▶ [Task details]:
Write out, from the entries below, exactly the lines that run between the lines holding "The starting binder, a" and "16, 4: 098992592989990392220490979250978040990084402002", inclusive, and stop there.

-- Given records follows --

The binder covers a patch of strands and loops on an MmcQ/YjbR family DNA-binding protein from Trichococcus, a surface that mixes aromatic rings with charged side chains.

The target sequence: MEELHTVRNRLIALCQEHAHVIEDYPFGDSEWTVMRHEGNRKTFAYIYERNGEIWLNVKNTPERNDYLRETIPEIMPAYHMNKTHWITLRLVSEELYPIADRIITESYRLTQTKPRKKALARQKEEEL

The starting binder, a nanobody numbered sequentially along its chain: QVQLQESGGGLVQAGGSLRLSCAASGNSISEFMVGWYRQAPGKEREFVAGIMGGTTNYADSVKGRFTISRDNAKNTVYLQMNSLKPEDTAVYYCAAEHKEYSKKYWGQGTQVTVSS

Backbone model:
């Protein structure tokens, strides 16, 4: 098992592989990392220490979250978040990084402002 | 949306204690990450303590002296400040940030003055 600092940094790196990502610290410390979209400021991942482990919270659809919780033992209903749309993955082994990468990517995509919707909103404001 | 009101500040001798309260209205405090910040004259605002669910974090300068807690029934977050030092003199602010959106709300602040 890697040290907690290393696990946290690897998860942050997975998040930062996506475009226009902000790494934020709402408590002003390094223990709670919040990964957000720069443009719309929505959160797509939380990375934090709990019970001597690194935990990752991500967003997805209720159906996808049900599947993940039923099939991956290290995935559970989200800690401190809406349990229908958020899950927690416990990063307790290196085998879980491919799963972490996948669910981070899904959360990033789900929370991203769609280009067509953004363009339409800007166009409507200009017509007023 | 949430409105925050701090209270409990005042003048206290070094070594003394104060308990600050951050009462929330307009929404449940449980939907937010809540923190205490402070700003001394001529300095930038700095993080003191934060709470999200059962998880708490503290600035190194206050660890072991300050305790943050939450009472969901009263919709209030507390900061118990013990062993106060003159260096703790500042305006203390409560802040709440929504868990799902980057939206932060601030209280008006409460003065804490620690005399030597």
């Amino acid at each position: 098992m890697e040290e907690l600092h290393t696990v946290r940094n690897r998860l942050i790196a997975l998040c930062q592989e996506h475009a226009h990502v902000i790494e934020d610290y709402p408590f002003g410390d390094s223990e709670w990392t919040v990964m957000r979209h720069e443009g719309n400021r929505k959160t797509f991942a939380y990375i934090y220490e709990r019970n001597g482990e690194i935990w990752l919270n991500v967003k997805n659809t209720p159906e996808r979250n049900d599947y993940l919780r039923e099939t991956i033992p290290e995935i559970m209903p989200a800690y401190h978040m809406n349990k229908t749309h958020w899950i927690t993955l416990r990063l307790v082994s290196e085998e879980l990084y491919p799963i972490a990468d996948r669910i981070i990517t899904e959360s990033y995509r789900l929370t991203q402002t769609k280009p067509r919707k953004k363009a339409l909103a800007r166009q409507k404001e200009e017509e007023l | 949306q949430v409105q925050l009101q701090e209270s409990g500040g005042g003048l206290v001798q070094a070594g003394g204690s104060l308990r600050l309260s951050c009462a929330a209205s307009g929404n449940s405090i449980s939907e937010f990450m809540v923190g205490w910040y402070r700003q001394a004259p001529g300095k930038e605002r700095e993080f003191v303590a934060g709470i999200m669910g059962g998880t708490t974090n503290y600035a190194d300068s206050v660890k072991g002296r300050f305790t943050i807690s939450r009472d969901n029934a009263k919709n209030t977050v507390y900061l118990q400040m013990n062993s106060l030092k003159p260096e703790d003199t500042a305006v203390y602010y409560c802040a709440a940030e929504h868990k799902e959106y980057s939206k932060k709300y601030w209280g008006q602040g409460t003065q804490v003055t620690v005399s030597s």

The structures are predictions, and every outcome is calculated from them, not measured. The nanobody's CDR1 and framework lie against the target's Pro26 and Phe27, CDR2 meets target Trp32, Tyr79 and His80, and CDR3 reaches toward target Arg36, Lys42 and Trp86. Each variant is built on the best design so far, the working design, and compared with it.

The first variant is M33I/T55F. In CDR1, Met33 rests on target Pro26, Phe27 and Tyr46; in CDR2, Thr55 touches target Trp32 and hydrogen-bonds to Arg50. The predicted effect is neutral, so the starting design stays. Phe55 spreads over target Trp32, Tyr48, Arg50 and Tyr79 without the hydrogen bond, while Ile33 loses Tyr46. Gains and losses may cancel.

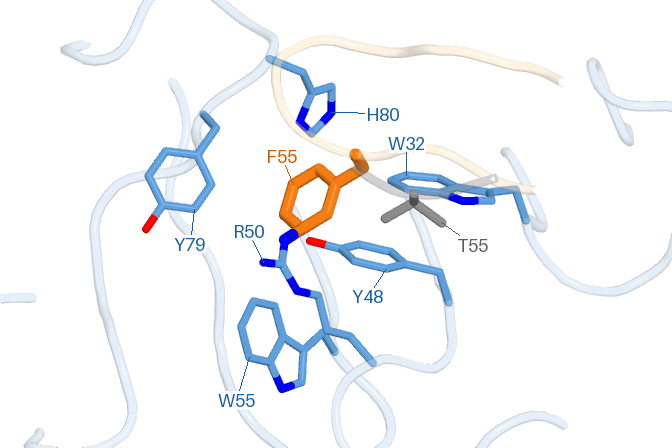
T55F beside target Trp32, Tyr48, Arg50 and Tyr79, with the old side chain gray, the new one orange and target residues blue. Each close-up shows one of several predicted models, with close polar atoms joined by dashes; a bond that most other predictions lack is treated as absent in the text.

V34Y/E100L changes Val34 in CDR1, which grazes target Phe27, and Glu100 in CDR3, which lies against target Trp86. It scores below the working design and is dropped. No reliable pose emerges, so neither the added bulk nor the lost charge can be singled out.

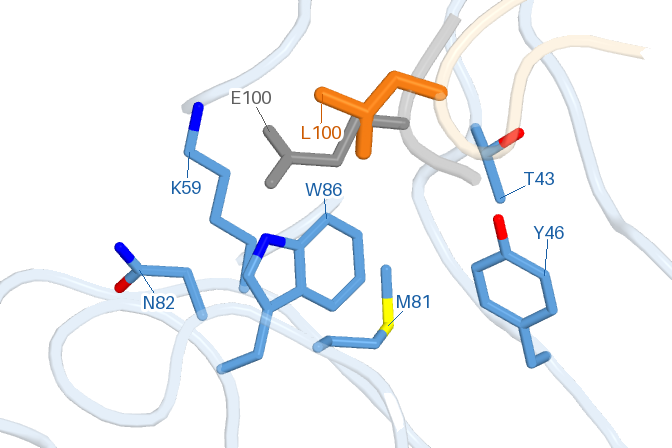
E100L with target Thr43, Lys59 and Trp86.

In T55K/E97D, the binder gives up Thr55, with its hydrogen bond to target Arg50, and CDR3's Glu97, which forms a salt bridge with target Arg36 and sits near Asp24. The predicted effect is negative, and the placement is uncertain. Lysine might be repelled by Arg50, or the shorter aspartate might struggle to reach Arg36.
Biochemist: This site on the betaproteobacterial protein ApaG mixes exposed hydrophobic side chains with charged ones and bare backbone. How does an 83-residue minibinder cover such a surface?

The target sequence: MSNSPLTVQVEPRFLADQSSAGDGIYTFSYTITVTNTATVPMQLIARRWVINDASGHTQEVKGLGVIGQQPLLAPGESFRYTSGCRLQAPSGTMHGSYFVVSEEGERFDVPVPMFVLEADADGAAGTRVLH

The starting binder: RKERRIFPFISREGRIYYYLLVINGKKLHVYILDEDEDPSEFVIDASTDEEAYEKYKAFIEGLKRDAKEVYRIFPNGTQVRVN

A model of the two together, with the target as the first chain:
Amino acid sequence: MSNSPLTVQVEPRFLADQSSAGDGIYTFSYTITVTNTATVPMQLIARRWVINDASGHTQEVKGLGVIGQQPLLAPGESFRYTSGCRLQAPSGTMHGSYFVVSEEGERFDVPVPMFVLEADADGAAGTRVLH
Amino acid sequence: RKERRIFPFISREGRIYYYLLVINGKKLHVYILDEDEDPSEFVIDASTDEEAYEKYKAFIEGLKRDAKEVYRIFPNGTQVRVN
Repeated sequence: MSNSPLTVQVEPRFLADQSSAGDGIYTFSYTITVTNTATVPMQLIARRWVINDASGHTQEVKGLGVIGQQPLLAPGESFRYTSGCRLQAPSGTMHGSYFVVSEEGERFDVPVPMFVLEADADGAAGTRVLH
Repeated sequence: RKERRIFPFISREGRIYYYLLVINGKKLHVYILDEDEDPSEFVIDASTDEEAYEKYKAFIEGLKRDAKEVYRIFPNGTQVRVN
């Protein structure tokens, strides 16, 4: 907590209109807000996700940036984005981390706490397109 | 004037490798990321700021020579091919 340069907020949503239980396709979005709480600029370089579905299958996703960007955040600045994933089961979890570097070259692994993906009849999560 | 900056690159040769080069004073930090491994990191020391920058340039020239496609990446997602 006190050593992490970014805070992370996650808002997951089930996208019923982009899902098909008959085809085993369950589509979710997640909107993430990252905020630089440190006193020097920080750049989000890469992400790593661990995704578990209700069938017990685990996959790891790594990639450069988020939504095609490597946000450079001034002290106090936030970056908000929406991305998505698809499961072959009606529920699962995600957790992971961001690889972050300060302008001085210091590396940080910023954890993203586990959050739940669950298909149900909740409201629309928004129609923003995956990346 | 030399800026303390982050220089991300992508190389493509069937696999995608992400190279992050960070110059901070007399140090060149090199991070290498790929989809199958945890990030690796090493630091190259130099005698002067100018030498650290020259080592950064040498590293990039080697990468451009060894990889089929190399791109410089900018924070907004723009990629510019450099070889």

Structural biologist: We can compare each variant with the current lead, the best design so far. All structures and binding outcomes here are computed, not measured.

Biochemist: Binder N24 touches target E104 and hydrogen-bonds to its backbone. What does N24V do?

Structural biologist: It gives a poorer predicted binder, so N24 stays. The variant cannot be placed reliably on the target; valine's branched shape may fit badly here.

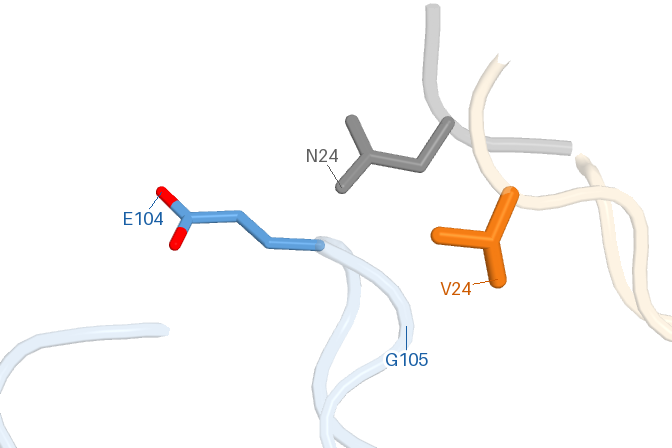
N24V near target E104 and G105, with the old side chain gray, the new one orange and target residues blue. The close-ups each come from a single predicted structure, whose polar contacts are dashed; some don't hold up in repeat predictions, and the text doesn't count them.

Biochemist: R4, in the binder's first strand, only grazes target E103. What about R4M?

-- Given records concluded --

▶ [Answer to this problem]:
The starting binder, a nanobody numbered sequentially along its chain: QVQLQESGGGLVQAGGSLRLSCAASGNSISEFMVGWYRQAPGKEREFVAGIMGGTTNYADSVKGRFTISRDNAKNTVYLQMNSLKPEDTAVYYCAAEHKEYSKKYWGQGTQVTVSS

Backbone model:
């Protein structure tokens, strides 16, 4: 098992592989990392220490979250978040990084402002 | 949306204690990450303590002296400040940030003055 600092940094790196990502610290410390979209400021991942482990919270659809919780033992209903749309993955082994990468990517995509919707909103404001 | 009101500040001798309260209205405090910040004259605002669910974090300068807690029934977050030092003199602010959106709300602040 890697040290907690290393696990946290690897998860942050997975998040930062996506475009226009902000790494934020709402408590002003390094223990709670919040990964957000720069443009719309929505959160797509939380990375934090709990019970001597690194935990990752991500967003997805209720159906996808049900599947993940039923099939991956290290995935559970989200800690401190809406349990229908958020899950927690416990990063307790290196085998879980491919799963972490996948669910981070899904959360990033789900929370991203769609280009067509953004363009339409800007166009409507200009017509007023 | 949430409105925050701090209270409990005042003048206290070094070594003394104060308990600050951050009462929330307009929404449940449980939907937010809540923190205490402070700003001394001529300095930038700095993080003191934060709470999200059962998880708490503290600035190194206050660890072991300050305790943050939450009472969901009263919709209030507390900061118990013990062993106060003159260096703790500042305006203390409560802040709440929504868990799902980057939206932060601030209280008006409460003065804490620690005399030597």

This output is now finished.